As their time left together grew short, he and the sheikh continued their genial wide-ranging talks. They had been almost constant companions for nine-and-a-half months. Finally the day arrived when Barth was to cross the river and continue his journey home. His entry for July 9:
This was the day when I had to separate from the person whom, among all the people with whom I had come in contact in the course of my long journey, I esteemed the most highly, and whom, in all but his dilatory habits and phlegmatic indifference, I had found a most excellent and trustworthy man. I had lived with him for so long a time in daily intercourse, and in the most turbulent circumstances, sharing all his perplexities and anxieties, that I could not but feel the parting very severely.
Barth esteemed al-Bakkay, but couldn’t resist pointing out his flaws. The explorer sometimes judged the sheikh a timid procrastinator, but that seems unfair, considering the violent forces he had to balance. He risked his life by defying Ahmadu Ahmadu. He outmaneuvered not only the emir, but enemies in Timbuktu, including scheming members of his own family, while also dealing with constant threats from bellicose Tuaregs. He was also kind, generous, loyal, open-minded, and invigorating company. Because of him, Barth survived Timbuktu.

When he reached the opposite bank of the Niger, Barth fired two shots in farewell, as al-Bakkay had requested.

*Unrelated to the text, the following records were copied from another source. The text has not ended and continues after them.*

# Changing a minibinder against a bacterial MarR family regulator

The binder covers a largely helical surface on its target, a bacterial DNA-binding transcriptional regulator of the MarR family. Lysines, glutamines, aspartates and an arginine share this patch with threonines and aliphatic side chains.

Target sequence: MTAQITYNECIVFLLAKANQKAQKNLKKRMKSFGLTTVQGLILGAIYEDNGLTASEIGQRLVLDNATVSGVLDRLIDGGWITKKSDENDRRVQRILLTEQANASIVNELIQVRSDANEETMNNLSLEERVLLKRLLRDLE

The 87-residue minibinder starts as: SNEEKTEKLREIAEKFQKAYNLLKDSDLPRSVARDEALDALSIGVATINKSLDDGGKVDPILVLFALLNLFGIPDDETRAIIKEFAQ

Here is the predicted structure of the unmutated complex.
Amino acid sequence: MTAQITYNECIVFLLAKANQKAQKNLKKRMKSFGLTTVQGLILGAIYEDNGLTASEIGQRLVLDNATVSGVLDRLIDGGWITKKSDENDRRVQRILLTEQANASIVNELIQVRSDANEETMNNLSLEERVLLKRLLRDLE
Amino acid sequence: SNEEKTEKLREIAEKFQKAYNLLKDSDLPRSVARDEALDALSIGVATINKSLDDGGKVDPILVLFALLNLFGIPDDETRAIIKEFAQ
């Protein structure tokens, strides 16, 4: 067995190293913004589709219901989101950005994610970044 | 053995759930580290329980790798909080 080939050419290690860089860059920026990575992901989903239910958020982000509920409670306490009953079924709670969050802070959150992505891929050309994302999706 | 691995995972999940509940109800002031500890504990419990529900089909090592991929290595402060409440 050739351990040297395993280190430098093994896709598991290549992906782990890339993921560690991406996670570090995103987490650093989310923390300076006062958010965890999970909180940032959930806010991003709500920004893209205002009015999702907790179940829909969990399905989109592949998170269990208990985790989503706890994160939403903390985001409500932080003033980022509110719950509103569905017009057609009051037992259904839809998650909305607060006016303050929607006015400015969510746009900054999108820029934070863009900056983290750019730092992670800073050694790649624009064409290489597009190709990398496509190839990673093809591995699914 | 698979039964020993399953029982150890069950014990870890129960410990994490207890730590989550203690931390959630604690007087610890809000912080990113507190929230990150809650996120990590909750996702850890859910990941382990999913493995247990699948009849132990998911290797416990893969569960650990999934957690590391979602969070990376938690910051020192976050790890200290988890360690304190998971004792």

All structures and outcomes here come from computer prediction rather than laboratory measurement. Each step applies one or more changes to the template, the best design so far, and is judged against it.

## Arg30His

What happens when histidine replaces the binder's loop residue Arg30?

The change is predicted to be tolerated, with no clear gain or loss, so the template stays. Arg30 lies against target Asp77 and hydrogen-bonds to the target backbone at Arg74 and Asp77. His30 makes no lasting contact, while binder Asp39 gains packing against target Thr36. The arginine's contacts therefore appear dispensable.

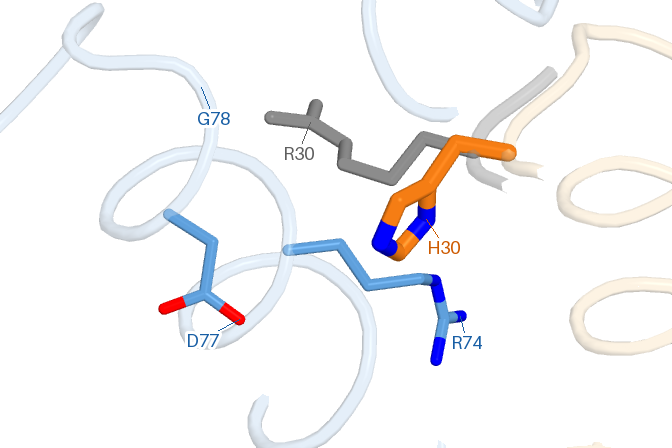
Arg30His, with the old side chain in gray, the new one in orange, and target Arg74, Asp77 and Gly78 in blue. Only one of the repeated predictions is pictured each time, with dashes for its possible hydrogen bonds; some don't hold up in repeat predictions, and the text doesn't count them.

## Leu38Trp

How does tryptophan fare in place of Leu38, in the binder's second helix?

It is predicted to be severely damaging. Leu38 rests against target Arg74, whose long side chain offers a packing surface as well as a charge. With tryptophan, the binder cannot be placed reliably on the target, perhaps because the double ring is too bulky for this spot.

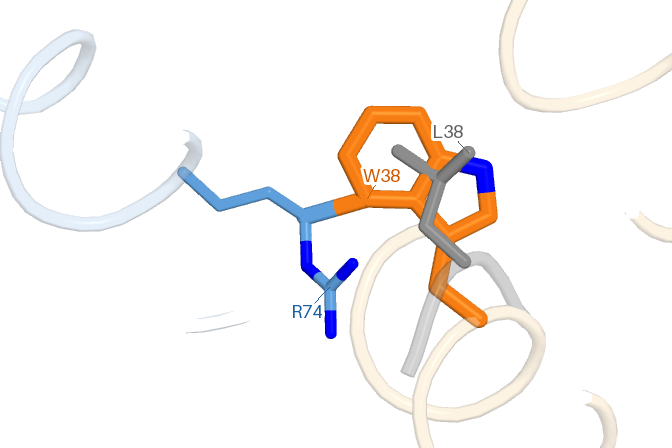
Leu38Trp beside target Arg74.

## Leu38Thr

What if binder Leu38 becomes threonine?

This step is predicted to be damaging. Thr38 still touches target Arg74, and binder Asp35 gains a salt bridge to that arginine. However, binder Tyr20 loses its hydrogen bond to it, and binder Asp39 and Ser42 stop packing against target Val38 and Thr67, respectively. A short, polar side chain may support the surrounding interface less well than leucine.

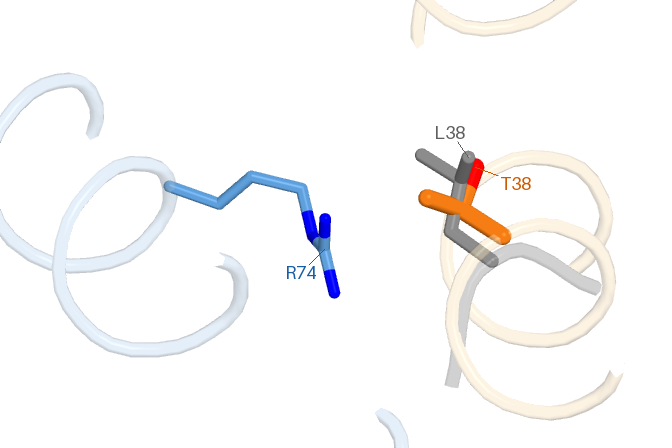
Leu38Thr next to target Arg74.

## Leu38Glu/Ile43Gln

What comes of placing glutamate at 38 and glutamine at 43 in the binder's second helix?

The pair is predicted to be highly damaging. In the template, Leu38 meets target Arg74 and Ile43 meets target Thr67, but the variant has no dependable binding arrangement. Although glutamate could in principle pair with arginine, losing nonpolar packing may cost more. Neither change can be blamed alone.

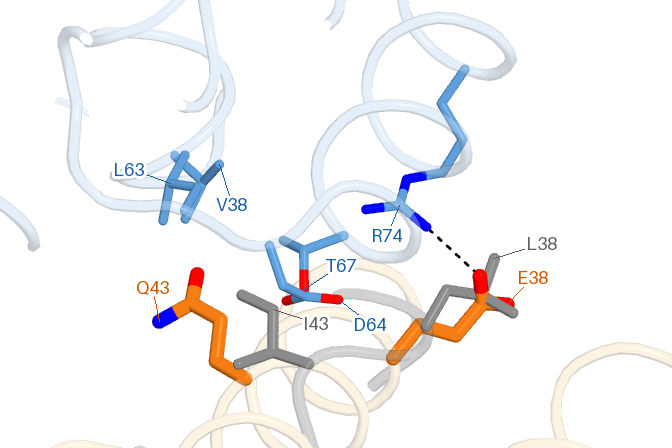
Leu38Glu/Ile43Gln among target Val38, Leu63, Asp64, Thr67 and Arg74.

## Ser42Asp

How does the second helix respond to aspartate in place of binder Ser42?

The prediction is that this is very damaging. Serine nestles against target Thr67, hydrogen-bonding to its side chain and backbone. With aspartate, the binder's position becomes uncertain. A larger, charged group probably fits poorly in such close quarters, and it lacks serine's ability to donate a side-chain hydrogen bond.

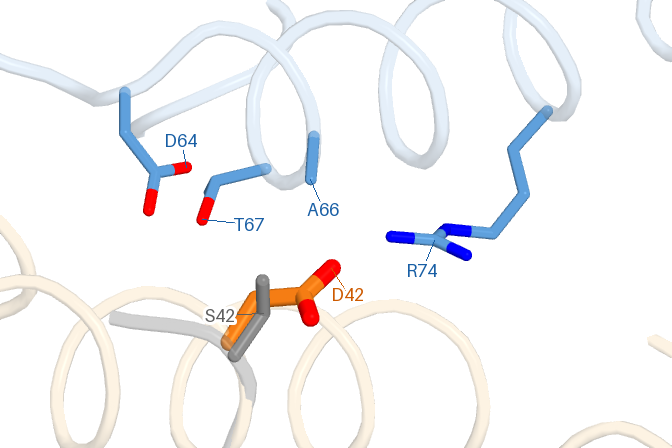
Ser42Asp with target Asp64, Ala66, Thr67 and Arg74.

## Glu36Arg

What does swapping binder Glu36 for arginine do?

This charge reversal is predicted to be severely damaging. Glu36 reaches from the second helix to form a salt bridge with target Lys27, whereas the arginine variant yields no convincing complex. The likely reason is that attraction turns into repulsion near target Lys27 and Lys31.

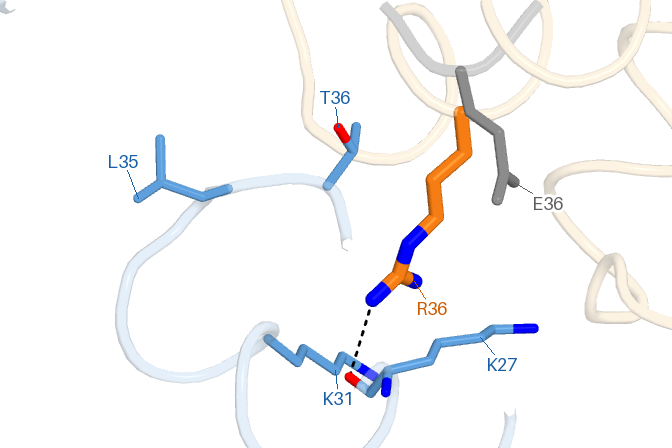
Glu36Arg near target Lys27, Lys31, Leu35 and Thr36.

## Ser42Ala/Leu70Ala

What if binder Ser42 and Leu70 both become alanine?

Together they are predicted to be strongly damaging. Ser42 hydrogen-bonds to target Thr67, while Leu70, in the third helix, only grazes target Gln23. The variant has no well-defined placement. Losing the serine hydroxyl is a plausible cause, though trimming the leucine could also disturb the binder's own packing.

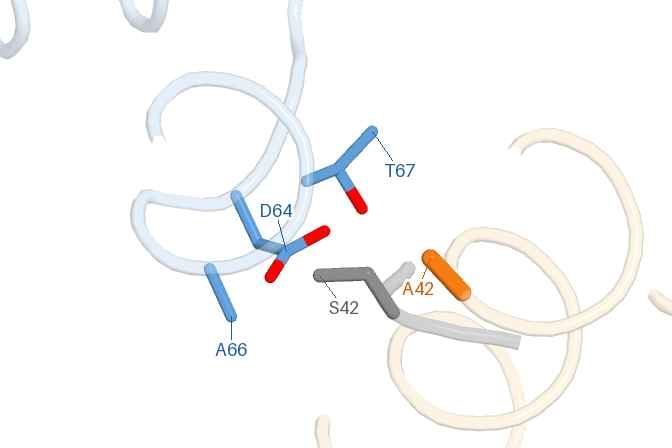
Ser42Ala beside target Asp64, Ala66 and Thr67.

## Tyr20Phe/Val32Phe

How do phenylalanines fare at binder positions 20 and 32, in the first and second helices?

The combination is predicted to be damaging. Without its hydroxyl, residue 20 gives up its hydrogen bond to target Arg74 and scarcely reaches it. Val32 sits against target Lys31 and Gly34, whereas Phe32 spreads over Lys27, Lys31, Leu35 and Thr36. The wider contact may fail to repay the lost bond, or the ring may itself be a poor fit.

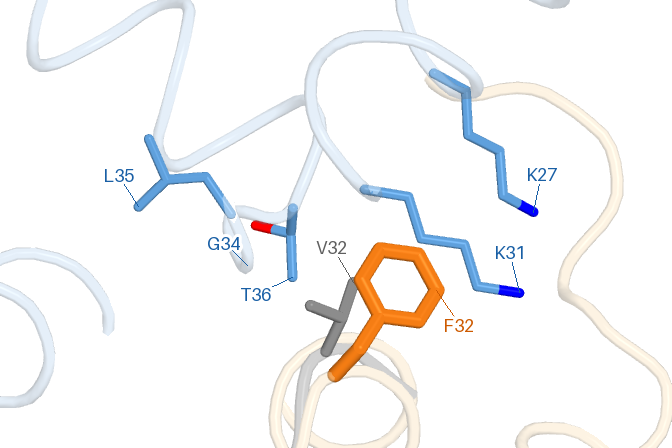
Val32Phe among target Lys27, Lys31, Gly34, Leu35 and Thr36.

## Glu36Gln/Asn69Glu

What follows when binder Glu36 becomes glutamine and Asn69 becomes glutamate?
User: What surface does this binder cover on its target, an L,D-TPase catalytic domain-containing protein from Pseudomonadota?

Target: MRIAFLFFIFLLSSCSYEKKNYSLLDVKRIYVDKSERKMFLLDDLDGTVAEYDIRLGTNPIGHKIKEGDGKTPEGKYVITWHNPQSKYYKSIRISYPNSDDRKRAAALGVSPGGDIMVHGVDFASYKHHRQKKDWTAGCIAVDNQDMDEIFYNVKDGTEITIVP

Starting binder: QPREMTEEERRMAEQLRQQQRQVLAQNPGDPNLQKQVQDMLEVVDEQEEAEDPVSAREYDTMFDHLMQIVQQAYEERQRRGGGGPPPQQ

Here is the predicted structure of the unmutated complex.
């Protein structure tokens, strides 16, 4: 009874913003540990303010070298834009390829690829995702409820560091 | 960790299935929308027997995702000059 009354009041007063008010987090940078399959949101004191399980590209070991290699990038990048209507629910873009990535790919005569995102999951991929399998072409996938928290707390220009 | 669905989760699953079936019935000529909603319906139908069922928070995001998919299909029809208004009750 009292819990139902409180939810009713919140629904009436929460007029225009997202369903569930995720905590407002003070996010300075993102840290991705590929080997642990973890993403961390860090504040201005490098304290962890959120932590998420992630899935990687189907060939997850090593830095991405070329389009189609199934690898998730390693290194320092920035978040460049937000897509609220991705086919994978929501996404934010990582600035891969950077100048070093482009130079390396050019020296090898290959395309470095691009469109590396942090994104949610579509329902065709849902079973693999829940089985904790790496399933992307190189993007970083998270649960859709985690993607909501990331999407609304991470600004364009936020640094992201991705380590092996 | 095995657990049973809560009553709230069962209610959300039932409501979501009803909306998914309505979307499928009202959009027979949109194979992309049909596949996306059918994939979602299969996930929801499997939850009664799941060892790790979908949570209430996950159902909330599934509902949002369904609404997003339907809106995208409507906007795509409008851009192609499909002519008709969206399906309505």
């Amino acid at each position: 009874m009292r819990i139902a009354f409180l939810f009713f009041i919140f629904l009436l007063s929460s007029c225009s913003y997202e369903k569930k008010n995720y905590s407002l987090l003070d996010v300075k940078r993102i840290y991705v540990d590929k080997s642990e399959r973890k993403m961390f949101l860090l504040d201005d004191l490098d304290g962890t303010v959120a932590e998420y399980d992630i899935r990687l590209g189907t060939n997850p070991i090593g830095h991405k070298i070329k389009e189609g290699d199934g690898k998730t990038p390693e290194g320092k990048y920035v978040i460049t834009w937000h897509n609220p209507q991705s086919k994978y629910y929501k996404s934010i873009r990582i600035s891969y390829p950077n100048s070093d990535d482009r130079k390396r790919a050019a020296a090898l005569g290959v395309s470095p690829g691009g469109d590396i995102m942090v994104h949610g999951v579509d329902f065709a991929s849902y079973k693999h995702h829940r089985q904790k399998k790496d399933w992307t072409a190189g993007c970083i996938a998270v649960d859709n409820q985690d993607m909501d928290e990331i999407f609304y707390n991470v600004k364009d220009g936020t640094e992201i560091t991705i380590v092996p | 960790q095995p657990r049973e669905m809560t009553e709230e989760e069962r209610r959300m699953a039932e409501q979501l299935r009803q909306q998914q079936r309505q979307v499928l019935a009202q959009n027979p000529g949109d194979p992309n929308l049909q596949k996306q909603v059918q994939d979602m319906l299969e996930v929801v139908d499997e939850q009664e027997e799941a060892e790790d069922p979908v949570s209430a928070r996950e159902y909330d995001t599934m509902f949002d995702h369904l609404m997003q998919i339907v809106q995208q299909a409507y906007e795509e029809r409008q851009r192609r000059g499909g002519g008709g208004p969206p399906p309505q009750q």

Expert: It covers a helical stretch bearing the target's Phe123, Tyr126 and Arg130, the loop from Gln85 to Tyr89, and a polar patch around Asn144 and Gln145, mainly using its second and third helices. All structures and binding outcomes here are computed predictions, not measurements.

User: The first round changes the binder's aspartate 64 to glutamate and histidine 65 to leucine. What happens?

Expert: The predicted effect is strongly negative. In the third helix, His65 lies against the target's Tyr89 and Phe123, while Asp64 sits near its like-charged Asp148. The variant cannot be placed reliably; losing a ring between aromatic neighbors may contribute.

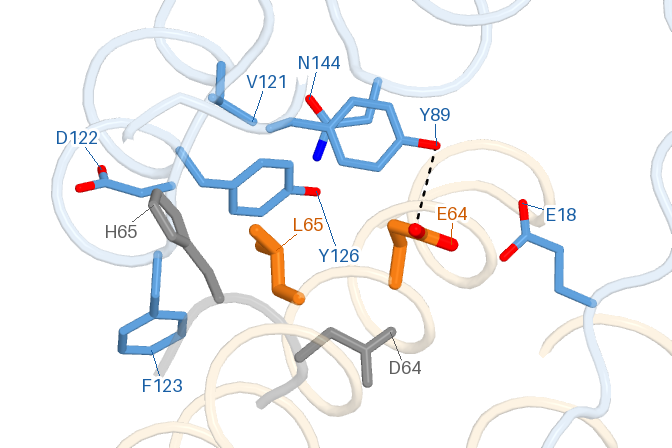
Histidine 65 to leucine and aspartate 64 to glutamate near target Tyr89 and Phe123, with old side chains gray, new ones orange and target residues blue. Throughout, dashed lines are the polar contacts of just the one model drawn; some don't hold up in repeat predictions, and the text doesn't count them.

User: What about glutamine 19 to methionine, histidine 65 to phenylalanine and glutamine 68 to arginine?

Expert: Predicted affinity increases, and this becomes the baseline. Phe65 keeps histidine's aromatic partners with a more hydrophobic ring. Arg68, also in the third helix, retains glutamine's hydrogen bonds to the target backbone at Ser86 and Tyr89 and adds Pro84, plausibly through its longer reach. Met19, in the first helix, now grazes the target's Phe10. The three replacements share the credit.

Then he turned and began jotting notes about the sandy downs of this new shore, and the paths that led away from the river toward the east.

Quinine's Role in Exploring Africa

From A Labyrinth of Kingdoms: 10,000 Miles through Islamic Africa, by Steve Kemper (W. W. Norton, 2012), Kindle pp. 310-311:
On October 29 [Heinrich Barth] heard that a British expedition had steamed up the Benue River. He had urged this mission on the government two years earlier but hadn’t heard a word about it since. He traced the rumor to a man in Kano who had seen the steamer on the Benue. Barth questioned him closely and was convinced that the rumor was true.

Barth wouldn’t know the details for many months. The mission had left Britain in early June 1854. When its commander died soon after the boat reached the island of Fernando Po in the Gulf of Guinea, Dr. William Balfour Baikie assumed command. Baikie, who later became Barth’s friend and supporter, took the 100-foot steamer Pleiad up the Niger for 700 miles. In early August the Pleiad entered the Benue and ascended it for 250 miles. At the end of September Baikie turned around, reaching the Niger on October 20, while Barth was in Kano. By February 1855 the Pleiad was home.

Every previous excursion on the Niger had proven deadly to Europeans, mostly because of fever. But the Pleiad’s entire crew—twelve Europeans and fifty-four Africans—survived because of an experimental therapy—prophylactic doses of quinine. This success altered the course of African exploration. The voyage also proved Barth’s conviction that the heart of Africa could be opened to commerce through navigation of the Niger’s watershed.